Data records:
----

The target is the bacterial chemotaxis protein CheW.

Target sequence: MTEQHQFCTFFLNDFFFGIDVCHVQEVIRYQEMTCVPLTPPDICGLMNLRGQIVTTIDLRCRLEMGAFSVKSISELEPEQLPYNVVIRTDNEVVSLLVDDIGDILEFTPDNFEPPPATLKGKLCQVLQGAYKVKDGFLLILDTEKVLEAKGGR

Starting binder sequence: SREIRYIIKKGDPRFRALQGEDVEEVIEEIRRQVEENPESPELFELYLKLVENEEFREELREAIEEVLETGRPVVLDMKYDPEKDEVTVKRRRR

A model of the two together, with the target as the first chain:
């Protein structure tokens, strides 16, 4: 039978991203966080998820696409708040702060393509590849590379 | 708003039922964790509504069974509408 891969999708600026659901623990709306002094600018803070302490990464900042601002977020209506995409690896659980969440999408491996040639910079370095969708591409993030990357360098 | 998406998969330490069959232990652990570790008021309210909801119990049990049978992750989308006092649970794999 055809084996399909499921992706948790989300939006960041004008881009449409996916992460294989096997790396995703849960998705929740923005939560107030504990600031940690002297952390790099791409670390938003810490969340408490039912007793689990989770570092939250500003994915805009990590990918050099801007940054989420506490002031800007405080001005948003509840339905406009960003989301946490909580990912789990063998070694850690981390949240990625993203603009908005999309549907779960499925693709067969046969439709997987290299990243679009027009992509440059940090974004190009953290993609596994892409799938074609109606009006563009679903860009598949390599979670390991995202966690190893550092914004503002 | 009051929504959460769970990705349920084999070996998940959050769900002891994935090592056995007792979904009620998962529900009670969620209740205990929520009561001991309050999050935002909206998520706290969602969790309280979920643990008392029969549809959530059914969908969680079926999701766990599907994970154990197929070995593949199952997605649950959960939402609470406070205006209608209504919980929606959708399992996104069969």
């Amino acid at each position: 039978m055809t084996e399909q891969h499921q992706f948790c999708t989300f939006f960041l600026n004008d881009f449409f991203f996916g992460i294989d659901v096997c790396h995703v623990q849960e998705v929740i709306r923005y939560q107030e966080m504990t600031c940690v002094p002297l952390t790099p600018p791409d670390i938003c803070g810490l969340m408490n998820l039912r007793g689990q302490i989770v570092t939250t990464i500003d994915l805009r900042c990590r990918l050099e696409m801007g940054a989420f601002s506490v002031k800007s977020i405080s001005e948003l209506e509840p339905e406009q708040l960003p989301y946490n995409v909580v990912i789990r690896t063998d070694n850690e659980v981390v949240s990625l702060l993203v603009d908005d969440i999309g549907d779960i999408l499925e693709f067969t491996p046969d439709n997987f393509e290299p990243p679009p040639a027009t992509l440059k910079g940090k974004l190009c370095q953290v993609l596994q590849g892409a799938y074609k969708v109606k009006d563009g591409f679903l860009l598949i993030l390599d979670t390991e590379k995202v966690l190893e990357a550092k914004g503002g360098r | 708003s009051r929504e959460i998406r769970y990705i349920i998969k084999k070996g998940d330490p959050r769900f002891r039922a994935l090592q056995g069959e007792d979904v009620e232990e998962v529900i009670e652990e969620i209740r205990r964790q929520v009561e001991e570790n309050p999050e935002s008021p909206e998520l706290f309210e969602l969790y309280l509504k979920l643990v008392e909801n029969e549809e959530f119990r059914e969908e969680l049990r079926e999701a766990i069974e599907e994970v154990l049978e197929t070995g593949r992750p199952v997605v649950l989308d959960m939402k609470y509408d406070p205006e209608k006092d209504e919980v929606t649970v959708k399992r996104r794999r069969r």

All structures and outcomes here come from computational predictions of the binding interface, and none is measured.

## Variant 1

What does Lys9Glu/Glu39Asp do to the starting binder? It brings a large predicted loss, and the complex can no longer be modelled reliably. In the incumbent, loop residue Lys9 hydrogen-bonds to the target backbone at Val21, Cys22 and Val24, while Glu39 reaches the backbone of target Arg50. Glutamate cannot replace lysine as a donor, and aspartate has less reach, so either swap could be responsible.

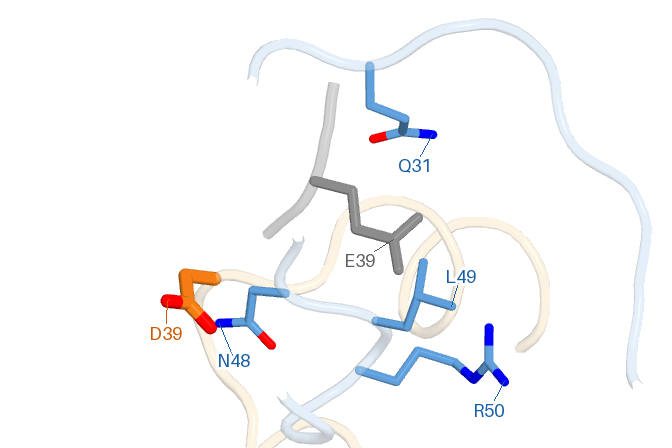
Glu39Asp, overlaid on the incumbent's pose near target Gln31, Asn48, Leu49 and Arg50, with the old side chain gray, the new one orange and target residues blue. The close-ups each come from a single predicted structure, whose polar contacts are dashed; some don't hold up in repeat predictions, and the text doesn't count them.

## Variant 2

----

#### TASK PROMPT
Spot the lines above that mention "predicted" and copy them.

#### RESULT OF THE EXERCISE
What does Lys9Glu/Glu39Asp do to the starting binder? It brings a large predicted loss, and the complex can no longer be modelled reliably. In the incumbent, loop residue Lys9 hydrogen-bonds to the target backbone at Val21, Cys22 and Val24, while Glu39 reaches the backbone of target Arg50. Glutamate cannot replace lysine as a donor, and aspartate has less reach, so either swap could be responsible.
Glu39Asp, overlaid on the incumbent's pose near target Gln31, Asn48, Leu49 and Arg50, with the old side chain gray, the new one orange and target residues blue. The close-ups each come from a single predicted structure, whose polar contacts are dashed; some don't hold up in repeat predictions, and the text doesn't count them.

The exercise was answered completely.